C’est là qu’Uena entre en jeu: avant même de soutenir les entreprises dans la création de communications inclusives, l’agence les aide à mieux comprendre les perceptions qui peuvent influencer l’interprétation de leur message.

Relations communautaires mobilisatrices
Le troisième volet des services qu’offre Uena vise à briser les silos entre la société civile, les organismes à but non lucratif et le monde des entreprises. Pour mieux se comprendre, il vaut mieux se connaître, tout simplement.

«On utilise le terme “mobilisatrice” parce qu’il est important que les actions communautaires qui sont prises soient réfléchies, explique Dafina. Les gens pensent parfois qu’en faisant un événement avec un organisme de bienfaisance, un partenariat est créé, mais ce n’est pas le cas. Les entreprises doivent définir leur rôle au sein de la société et établir des relations communautaires qui sont en lien avec leurs valeurs et l’empreinte sociale qu’elles souhaitent avoir.»
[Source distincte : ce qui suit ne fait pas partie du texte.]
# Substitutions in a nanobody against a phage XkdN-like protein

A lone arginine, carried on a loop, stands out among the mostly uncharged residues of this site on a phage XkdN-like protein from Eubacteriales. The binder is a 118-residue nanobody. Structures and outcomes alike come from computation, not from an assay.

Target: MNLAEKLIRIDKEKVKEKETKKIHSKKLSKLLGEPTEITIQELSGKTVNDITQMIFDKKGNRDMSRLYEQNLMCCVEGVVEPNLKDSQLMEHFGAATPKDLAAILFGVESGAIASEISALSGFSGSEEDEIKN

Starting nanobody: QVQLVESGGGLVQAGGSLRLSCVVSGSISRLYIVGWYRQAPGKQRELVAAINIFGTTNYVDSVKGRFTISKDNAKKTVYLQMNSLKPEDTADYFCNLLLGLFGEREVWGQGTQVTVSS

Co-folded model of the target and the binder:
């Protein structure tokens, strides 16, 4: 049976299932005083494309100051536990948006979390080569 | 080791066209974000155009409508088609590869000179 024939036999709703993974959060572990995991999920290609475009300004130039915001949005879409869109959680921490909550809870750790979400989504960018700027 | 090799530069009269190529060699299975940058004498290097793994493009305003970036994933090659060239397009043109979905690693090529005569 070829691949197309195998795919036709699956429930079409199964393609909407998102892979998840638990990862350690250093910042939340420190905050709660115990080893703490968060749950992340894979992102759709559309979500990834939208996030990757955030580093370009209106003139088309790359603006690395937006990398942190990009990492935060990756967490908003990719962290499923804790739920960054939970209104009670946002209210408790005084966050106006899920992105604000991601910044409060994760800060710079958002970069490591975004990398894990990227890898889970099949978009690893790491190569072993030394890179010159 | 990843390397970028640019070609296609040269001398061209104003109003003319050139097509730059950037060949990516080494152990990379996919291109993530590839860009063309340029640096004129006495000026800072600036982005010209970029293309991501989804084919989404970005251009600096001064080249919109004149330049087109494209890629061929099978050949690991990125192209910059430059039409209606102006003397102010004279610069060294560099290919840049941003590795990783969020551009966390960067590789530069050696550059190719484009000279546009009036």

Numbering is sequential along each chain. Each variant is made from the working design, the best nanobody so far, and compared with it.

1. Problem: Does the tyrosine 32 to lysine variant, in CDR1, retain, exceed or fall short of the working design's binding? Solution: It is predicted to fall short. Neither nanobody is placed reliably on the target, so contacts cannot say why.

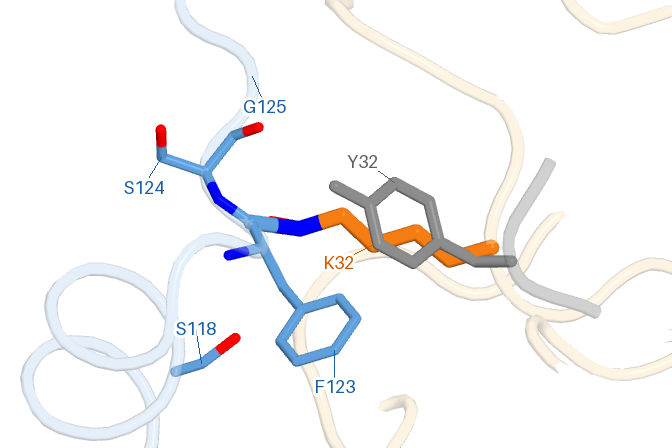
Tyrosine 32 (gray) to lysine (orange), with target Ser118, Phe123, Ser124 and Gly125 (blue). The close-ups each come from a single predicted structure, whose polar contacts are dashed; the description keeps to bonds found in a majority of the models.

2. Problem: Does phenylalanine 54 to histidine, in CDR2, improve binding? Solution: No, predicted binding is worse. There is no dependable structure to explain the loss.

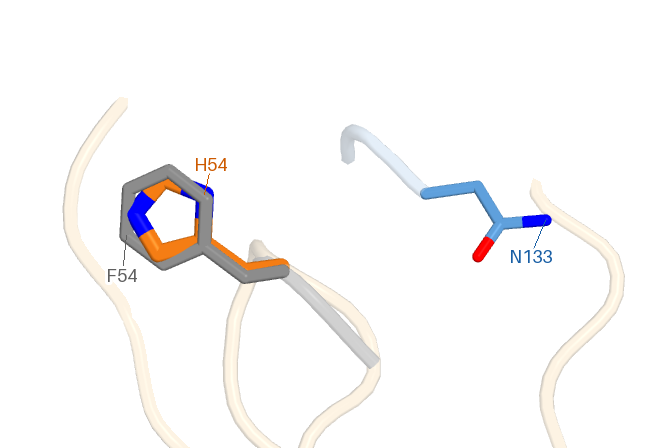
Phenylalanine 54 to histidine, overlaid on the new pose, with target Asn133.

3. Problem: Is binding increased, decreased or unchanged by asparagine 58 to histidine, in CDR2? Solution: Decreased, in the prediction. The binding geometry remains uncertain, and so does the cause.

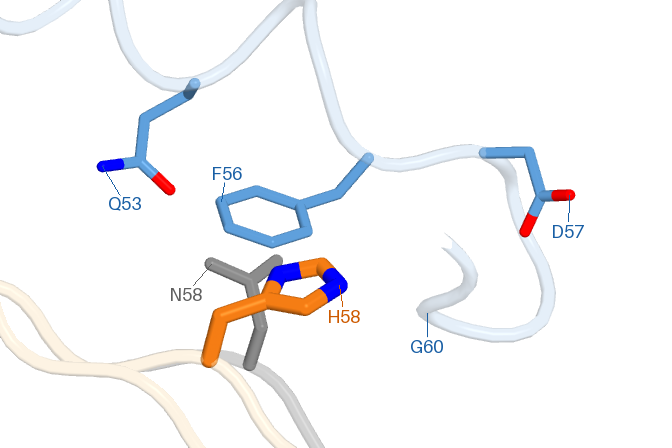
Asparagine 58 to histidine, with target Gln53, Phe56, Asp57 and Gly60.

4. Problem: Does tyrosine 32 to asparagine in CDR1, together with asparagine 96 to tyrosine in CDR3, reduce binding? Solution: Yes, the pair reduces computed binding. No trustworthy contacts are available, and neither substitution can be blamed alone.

Uena amène même sa clientèle à réfléchir à la façon dont leurs produits et services sont pensés. Tiennent-ils compte des enjeux sociaux? Sont-ils inconsciemment conçus de manière à exclure une tranche de la population? Tout cela, dans le but de reconnaître les biais qui créent des barrières et favoriser l’osmose entre les différents milieux.

Une mission incontournable
Pour travailler avec l’équipe d’Uena, les organisations doivent être disposées à se lancer dans de profondes réflexions. Pas question de mettre des pansements sur les bobos, les services d’Uena sont une opération à cœur ouvert.

«Les gens avec qui on collabore voient la nécessité d’abandonner la langue de bois et de réellement comprendre les choses, affirment fièrement les deux entrepreneuses. Nos services les forcent à sortir de leur zone de confort et à se dire “OK, même si mon organisation n’a pas forcément été discriminatoire, il y a quand même des groupes qui vivent des réalités que moi, personnellement, je ne connais pas”.»

Même s’il est vrai que beaucoup d’organisations font appel à Uena en réaction à une crise de communication, de plus en plus de dirigeant·es sont influencé·es par le climat social actuel qui les pousse à entreprendre une véritable prise de conscience.

«Les dernières années ont fait ressortir beaucoup d’enjeux et de réalités sur lesquels la plupart des organisations ne se sont jamais penchées, conclut Dafina. Les entreprises sont désormais conscientes de la nécessité de réfléchir à leur impact social afin d’être cohérentes avec notre époque.»

Pour Shahad et Dafina, toutes ces questions ont toujours été pertinentes. Cependant, la création de leur agence n’aurait pas pu tomber plus à point. Comme elles le disent si bien, «la diversité est un fait et elle ne demande qu’à être reconnue» – pas étonnant qu’elle soit aujourd’hui sur toutes les lèvres. D’ailleurs, l’engouement est tel que l’agence est à la recherche de personnes passionnées qui voudraient se joindre à son équipe et prendre part à l’action!